催發軍師的強烈抗旨之心是小年前一天的那場雪。
冬將軍磨刀多日,終是在小年之前凝出寒霜大寶劍照著江城噼下,隔日皚皚白雪如鉸鏈纏繞,讓出門的心只能在溫暖的室內盤桓。
去年還覺得今年沒有雪,結果還是下了,還不小。
溫煜躺在床上就能瞅著那窗外頭飄著的雪花片子,他眼睛看著都涼颼颼的,身體更是著實不肯起。同他一起賴著的,還有被窩里那只睡到四仰八叉的混蛋貓。
小女友慣例早上來鬧騰他,要他出門,他坐起來叫道:“我溫煜貴為霸道總裁,日理萬機,哪有閑工夫天天出門的!不去不去,今天累了,哪也不去!你走!
聲音也不大,可立刻就被溫媽聽見了。
老母親一個閃身到臥室門口,當著符橙雀的面斥兒子道:“天天就知道躺著,也不知道出去走走!還吼人,上個大學,咋脾氣還大了?!”

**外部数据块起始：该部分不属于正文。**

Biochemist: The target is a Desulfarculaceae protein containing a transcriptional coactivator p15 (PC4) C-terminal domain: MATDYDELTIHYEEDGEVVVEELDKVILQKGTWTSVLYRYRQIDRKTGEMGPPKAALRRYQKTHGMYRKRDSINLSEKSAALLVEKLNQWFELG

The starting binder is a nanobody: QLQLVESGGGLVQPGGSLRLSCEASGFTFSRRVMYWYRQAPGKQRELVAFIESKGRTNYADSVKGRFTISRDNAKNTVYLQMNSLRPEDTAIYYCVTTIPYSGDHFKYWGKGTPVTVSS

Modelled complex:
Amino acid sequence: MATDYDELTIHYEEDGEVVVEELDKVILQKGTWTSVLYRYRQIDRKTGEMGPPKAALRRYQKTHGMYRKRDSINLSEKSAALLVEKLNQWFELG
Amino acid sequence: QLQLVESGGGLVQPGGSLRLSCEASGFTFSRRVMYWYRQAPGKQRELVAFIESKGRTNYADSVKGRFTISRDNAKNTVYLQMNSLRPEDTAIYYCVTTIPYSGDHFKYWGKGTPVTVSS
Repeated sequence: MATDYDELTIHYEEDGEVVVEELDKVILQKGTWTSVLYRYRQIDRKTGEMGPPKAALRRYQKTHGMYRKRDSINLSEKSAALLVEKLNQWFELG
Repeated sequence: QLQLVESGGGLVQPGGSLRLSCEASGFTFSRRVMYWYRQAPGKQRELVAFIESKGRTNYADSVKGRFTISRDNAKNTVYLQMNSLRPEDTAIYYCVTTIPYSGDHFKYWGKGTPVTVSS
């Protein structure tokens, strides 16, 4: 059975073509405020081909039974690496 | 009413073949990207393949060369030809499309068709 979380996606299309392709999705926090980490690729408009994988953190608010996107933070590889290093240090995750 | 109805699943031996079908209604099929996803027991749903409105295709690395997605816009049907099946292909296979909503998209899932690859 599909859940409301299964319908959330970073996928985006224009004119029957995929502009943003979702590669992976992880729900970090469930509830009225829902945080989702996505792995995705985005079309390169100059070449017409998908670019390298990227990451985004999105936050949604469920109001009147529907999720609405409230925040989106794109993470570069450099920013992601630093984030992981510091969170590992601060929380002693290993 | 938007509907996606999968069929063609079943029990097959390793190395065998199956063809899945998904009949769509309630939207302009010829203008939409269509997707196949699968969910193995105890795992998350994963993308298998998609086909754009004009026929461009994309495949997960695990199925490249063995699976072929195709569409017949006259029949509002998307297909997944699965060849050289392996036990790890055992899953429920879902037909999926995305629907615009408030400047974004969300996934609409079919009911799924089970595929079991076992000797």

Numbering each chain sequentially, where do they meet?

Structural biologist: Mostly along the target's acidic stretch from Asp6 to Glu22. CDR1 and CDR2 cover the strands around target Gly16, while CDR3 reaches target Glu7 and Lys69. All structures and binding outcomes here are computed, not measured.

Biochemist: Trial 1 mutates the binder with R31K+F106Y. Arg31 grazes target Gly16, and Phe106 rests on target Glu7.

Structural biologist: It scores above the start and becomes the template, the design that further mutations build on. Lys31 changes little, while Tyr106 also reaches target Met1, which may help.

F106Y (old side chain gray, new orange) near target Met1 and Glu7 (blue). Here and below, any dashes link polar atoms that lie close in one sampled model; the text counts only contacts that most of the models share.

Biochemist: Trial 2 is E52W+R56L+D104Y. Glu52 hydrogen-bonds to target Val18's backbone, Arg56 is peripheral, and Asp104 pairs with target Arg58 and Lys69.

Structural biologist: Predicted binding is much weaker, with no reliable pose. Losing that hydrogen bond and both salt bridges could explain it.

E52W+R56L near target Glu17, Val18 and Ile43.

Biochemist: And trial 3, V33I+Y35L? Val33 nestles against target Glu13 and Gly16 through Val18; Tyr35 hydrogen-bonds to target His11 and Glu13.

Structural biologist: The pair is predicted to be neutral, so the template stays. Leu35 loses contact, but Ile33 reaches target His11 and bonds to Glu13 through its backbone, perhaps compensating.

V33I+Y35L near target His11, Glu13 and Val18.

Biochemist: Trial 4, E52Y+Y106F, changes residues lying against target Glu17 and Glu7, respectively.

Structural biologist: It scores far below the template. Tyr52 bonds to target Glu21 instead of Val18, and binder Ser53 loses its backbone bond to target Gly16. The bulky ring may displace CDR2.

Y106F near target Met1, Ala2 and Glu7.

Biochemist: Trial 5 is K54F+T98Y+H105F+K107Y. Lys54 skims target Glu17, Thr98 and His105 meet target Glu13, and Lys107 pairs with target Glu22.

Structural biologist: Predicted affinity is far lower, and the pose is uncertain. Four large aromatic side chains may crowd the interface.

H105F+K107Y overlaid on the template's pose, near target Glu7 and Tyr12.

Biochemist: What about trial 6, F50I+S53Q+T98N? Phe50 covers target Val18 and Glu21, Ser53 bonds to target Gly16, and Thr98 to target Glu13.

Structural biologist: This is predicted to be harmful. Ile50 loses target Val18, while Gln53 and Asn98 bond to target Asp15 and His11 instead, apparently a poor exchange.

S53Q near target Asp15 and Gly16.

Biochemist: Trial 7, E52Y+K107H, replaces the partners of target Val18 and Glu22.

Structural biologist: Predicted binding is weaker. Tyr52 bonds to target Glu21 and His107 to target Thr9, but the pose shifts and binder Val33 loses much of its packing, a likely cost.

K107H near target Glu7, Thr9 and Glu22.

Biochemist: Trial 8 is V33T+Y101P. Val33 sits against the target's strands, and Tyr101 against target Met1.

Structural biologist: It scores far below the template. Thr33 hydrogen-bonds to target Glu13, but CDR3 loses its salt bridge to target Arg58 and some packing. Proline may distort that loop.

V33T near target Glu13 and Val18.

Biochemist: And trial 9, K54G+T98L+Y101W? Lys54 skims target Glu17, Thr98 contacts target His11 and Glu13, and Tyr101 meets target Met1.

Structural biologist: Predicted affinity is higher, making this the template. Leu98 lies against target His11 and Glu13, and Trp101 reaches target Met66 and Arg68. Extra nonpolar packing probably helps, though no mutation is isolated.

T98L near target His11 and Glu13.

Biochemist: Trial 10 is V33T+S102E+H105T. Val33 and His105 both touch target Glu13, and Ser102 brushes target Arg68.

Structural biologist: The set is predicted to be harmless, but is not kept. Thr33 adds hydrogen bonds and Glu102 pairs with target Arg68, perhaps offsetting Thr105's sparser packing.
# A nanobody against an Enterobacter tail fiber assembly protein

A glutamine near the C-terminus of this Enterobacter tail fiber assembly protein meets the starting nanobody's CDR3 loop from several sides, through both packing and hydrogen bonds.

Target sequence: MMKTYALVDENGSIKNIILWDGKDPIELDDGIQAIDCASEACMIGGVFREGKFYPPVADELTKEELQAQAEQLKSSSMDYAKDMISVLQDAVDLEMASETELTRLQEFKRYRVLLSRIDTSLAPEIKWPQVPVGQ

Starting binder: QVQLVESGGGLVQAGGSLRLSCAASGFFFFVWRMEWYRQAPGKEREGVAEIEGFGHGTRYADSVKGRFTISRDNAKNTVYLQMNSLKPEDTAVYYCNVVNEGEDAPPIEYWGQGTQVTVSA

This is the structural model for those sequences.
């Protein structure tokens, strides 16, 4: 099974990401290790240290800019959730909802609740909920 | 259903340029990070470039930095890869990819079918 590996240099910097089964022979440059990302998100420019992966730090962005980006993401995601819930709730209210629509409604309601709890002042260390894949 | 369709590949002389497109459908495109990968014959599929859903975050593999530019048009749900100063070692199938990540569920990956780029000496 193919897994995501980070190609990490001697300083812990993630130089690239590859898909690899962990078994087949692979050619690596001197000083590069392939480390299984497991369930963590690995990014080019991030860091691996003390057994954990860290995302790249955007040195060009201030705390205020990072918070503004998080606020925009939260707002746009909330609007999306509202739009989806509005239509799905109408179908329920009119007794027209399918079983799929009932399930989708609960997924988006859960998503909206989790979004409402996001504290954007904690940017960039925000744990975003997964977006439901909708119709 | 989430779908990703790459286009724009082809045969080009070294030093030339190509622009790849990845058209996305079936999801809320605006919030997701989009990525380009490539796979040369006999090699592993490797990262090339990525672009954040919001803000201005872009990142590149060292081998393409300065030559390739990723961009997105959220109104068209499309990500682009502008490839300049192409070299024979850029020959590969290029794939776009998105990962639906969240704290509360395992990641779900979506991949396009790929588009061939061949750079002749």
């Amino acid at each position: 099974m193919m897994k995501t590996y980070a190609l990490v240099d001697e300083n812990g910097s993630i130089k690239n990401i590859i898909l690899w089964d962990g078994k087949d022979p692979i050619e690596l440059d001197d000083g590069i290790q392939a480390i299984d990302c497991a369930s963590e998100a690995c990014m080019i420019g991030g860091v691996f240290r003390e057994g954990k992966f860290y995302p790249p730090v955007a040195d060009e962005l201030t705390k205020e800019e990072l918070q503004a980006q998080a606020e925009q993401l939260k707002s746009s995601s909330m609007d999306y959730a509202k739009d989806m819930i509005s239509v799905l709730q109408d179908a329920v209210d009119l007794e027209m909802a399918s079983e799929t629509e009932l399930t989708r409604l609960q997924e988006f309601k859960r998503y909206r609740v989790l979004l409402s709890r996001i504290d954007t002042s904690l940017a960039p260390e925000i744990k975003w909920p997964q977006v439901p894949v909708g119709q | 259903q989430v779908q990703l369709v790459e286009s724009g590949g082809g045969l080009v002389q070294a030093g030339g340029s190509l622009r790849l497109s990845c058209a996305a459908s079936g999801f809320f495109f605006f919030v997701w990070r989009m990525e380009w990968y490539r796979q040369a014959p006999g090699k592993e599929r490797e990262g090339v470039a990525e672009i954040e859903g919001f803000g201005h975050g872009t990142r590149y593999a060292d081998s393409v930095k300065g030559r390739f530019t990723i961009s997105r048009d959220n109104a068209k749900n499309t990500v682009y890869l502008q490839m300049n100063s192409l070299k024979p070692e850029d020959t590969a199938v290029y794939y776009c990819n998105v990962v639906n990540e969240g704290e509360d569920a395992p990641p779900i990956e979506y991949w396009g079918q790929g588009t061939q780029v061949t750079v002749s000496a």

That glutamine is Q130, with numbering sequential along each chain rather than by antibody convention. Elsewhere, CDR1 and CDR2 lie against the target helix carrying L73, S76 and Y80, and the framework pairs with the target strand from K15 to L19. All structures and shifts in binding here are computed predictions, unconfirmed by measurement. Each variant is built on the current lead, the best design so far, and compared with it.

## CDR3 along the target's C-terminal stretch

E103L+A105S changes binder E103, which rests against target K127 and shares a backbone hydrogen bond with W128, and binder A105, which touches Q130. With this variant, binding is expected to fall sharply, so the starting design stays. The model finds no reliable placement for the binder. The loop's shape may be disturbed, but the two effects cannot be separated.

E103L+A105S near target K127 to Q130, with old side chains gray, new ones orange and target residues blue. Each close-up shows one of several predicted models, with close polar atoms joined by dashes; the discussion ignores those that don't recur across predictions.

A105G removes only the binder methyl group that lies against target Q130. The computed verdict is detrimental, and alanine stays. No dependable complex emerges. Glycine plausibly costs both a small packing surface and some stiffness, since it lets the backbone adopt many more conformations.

又鄙夷地瞄一眼,恥笑說:“還霸道總裁,都大學生了丟不丟人吶……”
聽墻根!這捏貓貓的絕對在聽墻根!
他溫煜就今天想躺躺了,怎么就成了“天天就知道躺著”?再說了——
他本來就是總裁!
溫煜剛想反駁,溫媽瞪他一眼又道:
“巧兒找你出去玩,你還吼她,真是不知好歹!”
“……過幾天她姥姥來了,得讓老人家教訓你兩句才對……”
接著baba好多話,完全不給兒子開口的機會。
溫煜面黑的挨訓,旁邊的符橙雀抿著嘴竊笑。往年都是她挨罵,溫煜被夸,如今風水輪流轉嘞,舒服呀舒服!
瞧瞧小煜那黑了的臉,哈哈哈……!
溫媽說教一通,聽得溫煜“乖巧”的回答“知道啦”方才滿意,便帶上房門離開。
老媽前腳剛走,溫煜后腳就暴起發難,一把將坐在床沿的小女友拖上床,被子一罩,任憑符橙雀怎么掙扎都不放她走。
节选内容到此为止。